The cease-fire between Israel and Iran holds, for now. Both sides got their final shots – Iran with a few missiles and an Israeli retaliation against an Iranian radar system – but it holds. The “12 Day War” is potentially over. At least the first stage of it.

It’s tough to disagree with the success of the Israeli strikes, even if you are opposed to the strikes themselves. (Not that we’re opposed.) After years of planning and months of covert operations inside Iran, Israeli drones – launched from within Iran with the support of Israeli forces on the ground – struck surface-to-air missile launchers and Iranian air defenses, allowing Israeli aircraft to strike more than 100 military and infrastructure targets, including Iran’s “main nuclear [uranium enrichment] facility in Natanz,” damaging its underground structures, enrichment capabilities (allegedly), and overall infrastructure.

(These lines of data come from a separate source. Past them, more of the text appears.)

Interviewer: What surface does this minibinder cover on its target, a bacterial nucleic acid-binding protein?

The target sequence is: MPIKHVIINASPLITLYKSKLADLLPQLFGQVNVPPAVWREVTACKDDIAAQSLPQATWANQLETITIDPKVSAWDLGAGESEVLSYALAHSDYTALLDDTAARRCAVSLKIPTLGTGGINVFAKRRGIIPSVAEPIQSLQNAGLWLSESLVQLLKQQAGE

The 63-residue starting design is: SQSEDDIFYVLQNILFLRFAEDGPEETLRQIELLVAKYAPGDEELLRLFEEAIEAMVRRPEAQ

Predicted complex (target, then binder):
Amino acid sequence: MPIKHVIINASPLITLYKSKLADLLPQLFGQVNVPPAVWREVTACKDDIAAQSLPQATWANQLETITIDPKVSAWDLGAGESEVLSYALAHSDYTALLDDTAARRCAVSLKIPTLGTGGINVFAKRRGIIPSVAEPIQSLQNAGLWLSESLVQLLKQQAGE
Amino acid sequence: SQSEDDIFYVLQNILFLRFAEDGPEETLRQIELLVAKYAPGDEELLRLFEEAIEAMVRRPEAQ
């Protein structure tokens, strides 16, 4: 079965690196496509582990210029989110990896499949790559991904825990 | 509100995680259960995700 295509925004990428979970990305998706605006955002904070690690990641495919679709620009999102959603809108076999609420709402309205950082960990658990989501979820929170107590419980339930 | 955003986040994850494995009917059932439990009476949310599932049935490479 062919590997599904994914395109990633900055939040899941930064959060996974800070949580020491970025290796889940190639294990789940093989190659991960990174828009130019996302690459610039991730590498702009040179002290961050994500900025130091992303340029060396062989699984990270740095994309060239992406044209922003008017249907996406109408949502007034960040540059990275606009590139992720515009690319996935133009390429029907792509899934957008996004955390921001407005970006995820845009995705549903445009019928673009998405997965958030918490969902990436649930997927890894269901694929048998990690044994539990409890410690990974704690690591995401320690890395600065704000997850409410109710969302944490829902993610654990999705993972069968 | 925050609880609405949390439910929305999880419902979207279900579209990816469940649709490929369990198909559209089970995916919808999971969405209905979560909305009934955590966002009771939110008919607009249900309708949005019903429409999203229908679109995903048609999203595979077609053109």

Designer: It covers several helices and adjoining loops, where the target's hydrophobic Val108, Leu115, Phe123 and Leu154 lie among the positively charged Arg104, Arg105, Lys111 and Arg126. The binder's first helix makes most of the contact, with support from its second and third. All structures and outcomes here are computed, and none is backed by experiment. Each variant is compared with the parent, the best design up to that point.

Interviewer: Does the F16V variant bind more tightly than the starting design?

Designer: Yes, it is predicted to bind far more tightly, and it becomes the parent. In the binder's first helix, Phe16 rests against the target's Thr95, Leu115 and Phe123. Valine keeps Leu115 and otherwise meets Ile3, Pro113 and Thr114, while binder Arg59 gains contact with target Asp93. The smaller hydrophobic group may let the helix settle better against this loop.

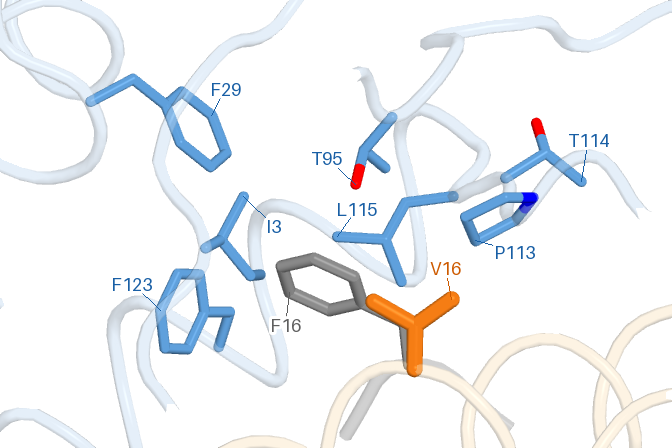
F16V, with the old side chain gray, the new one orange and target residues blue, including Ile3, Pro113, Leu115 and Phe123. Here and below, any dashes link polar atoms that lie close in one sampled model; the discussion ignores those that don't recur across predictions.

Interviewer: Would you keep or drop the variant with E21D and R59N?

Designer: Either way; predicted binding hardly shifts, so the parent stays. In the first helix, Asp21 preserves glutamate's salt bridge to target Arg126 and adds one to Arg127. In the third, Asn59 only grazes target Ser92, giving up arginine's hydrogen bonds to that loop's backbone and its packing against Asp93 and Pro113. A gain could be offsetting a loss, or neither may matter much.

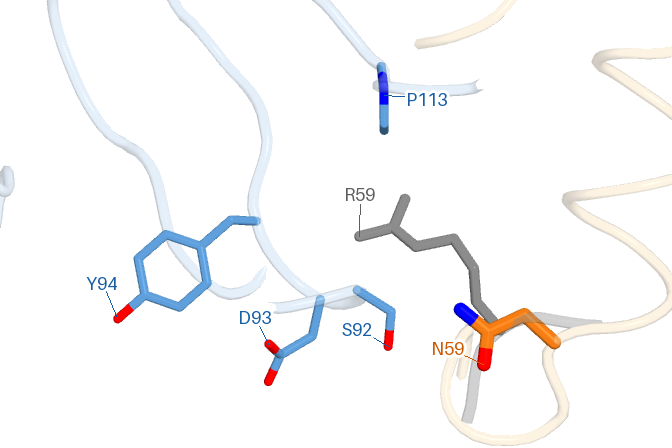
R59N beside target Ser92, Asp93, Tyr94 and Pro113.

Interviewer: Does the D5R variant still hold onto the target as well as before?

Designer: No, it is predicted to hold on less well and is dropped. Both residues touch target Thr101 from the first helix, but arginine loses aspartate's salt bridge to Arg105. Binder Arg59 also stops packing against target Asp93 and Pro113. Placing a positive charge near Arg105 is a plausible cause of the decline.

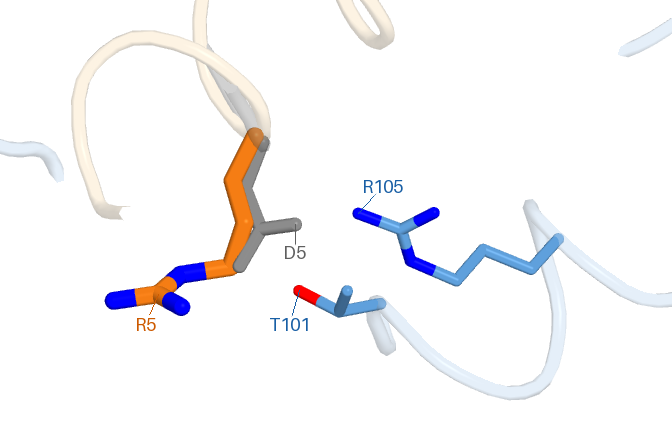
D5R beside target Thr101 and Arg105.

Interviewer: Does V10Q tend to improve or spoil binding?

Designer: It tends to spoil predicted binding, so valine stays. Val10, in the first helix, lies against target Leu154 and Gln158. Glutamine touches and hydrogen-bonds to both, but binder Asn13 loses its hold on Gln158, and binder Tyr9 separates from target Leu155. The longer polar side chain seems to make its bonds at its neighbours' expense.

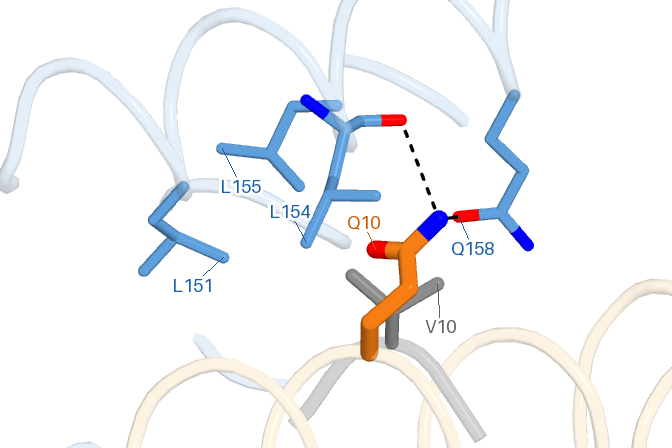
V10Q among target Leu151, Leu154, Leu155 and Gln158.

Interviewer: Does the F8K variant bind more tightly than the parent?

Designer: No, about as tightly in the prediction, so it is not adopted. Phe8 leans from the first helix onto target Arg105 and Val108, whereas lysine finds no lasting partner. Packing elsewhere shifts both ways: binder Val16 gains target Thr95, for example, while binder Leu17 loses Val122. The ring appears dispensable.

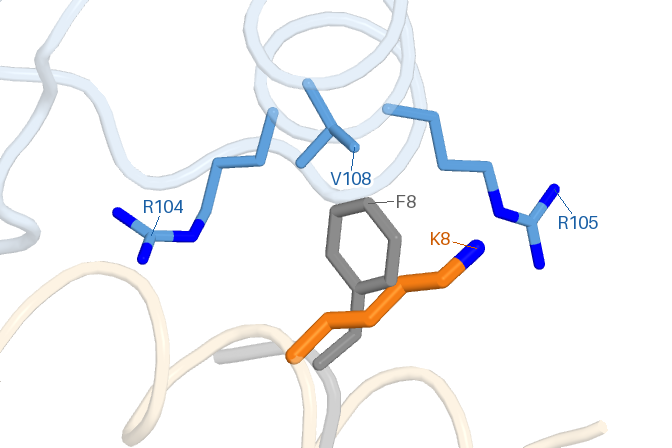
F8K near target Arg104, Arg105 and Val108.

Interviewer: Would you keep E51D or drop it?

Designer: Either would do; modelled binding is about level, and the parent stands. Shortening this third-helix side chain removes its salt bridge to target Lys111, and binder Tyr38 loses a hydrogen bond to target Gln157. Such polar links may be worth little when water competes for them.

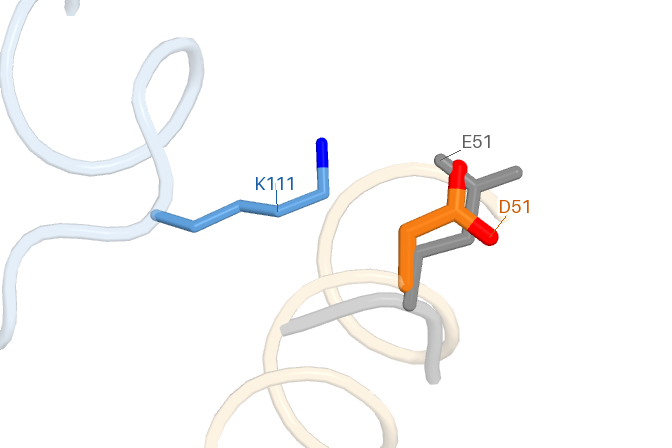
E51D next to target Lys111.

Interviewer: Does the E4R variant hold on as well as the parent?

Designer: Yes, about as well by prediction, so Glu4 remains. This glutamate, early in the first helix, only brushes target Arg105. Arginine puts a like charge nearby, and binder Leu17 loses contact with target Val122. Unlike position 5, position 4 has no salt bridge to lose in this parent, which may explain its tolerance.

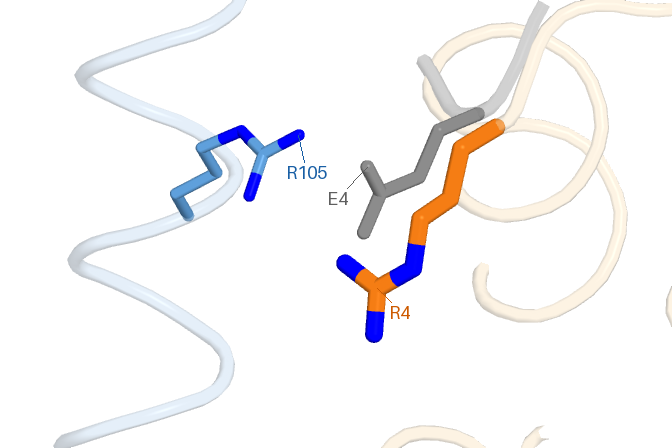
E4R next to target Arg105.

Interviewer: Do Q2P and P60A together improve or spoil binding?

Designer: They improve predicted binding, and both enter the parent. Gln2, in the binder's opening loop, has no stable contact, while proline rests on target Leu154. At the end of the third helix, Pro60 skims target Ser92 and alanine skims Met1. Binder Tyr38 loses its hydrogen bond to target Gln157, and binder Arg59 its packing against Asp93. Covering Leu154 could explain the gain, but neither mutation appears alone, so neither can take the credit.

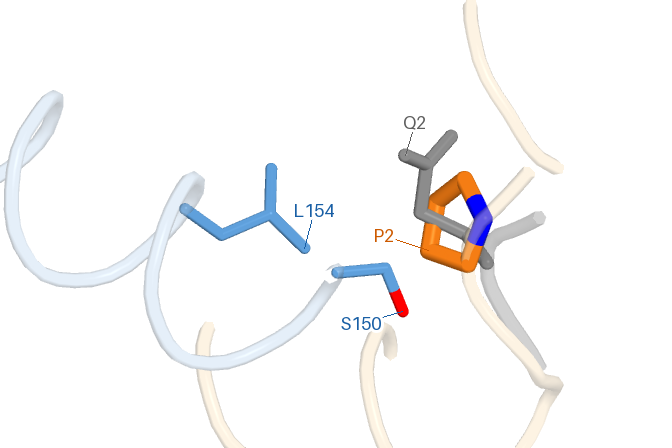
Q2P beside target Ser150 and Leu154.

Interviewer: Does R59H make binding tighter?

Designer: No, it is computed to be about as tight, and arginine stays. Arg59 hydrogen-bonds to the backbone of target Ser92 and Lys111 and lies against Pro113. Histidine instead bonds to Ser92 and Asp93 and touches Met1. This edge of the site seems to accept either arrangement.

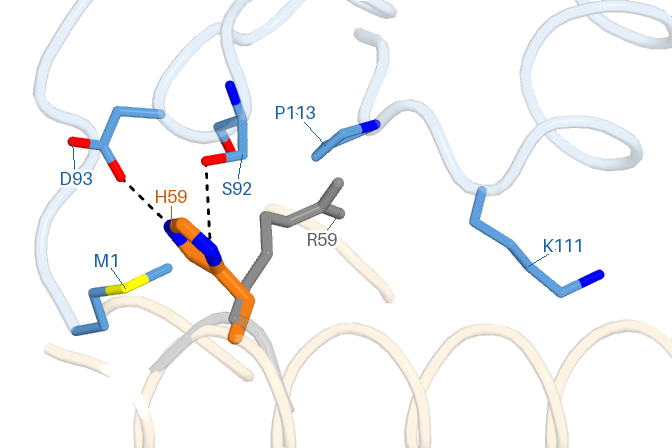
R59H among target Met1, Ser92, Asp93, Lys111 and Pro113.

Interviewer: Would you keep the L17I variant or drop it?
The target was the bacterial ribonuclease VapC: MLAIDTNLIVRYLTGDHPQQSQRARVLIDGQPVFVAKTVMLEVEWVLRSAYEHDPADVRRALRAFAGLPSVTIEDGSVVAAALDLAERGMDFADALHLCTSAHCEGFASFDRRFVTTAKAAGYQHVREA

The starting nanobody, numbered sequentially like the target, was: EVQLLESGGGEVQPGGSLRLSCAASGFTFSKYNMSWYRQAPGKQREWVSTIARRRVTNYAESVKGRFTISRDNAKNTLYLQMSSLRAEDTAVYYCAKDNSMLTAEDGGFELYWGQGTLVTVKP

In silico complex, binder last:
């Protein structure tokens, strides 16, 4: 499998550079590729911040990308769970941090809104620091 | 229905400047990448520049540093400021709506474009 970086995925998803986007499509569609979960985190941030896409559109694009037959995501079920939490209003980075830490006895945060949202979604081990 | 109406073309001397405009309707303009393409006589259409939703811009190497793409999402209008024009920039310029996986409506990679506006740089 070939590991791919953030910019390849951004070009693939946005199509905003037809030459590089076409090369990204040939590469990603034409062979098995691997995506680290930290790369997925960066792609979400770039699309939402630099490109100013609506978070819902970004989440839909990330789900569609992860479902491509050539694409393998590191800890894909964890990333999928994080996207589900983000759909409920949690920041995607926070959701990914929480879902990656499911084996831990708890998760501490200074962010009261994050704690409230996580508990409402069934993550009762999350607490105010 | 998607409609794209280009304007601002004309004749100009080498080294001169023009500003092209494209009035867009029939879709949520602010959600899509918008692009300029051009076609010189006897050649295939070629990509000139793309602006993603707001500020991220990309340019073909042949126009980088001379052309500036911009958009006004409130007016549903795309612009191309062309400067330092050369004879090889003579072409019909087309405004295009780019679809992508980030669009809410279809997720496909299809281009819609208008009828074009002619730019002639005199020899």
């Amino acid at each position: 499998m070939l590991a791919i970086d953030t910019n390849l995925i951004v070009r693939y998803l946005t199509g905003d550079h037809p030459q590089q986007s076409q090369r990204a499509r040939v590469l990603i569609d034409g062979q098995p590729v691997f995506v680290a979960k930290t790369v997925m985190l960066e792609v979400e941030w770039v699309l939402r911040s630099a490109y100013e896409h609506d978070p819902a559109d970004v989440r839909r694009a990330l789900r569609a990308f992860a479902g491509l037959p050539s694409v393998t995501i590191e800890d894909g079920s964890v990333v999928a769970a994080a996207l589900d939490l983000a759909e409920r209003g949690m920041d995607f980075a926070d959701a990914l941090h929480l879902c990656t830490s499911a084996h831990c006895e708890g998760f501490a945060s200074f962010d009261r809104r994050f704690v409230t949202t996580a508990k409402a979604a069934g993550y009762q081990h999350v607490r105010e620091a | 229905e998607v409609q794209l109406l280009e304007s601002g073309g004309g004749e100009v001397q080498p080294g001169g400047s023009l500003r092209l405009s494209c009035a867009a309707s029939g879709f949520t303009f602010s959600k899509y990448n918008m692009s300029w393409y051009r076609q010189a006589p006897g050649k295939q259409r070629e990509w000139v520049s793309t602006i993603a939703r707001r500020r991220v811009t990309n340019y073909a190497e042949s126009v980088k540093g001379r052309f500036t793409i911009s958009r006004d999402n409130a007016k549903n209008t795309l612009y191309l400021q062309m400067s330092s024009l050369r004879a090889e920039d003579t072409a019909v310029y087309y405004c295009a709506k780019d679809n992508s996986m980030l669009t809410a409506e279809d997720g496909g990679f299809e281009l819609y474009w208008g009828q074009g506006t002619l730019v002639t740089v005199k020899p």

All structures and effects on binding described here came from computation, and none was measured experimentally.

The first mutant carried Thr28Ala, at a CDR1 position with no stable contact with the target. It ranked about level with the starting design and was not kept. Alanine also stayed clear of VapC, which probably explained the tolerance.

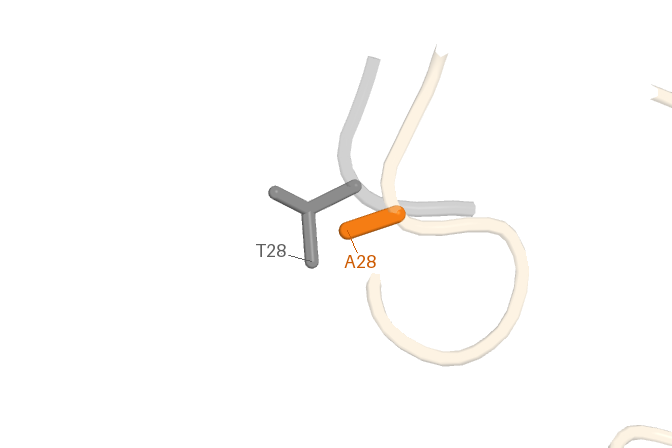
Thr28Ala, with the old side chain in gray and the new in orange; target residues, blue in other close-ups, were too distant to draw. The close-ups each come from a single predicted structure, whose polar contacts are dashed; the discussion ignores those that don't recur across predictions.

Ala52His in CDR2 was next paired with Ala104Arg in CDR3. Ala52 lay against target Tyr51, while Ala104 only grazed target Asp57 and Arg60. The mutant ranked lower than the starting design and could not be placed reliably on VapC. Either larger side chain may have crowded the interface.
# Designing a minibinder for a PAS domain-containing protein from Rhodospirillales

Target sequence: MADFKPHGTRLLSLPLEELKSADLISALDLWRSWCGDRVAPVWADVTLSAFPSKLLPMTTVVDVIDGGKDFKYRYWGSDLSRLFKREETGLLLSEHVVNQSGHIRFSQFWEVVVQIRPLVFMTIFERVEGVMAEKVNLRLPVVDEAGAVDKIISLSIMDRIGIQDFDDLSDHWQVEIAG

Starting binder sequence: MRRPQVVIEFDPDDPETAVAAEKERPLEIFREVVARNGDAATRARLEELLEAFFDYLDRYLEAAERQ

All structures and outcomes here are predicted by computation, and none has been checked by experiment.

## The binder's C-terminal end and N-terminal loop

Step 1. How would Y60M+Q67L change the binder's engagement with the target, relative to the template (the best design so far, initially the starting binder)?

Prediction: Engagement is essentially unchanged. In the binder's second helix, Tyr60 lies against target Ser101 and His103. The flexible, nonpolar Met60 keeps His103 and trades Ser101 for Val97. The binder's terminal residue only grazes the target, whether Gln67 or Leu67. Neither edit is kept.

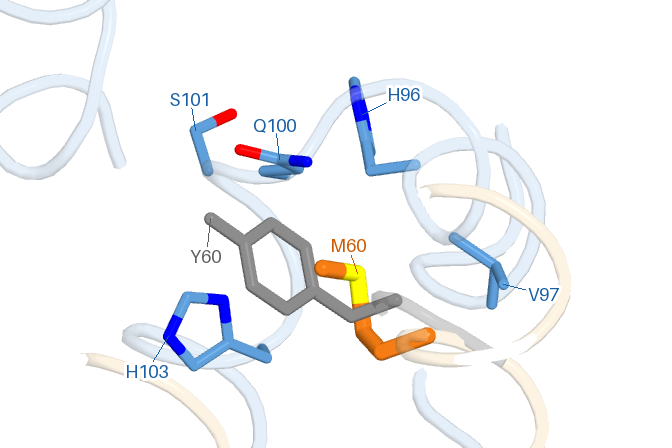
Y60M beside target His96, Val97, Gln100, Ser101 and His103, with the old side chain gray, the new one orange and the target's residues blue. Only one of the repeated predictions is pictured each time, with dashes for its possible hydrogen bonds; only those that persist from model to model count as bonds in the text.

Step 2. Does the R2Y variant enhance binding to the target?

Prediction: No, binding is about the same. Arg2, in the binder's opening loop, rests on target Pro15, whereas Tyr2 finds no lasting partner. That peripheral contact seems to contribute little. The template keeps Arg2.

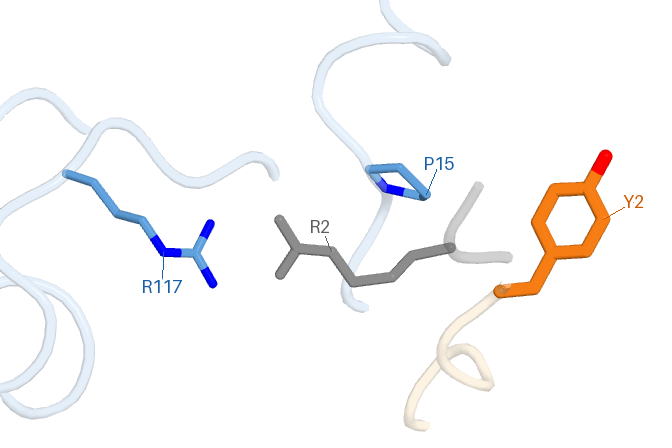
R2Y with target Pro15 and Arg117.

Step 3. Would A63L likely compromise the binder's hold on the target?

There is an interesting question of whether Iran’s imminent development of nuclear weapons served as the basis for the strikes. After the campaign commenced, Prime Minister Benjamin Netanyahu justified the actions in stating “Iran could produce a nuclear weapon in a very short time” – which he explained “could be a year. It could be within a few months.”

Now, that may be true. But given warnings and predictions about Iran’s nuclear trajectory over the years – they’ve been months away from nuclear weapons for years – it’s hard to assume that’s true. In 2012, Netanyahu warned that “Iran would reach the brink of being able to build a nuclear bomb in just six or seven months.” Others have made similar statements. The Washington-based Institute for Science and International Security (or ISIS, the group that picked what would become the most unfortunate acronym) issued a report in 2013 that Iran had “significantly shortened the time needed” to develop a nuclear bomb and could “enrich enough weapons-grade uranium for a single nuclear bomb in about a month.” And those are just a couple examples of many. (Read more.)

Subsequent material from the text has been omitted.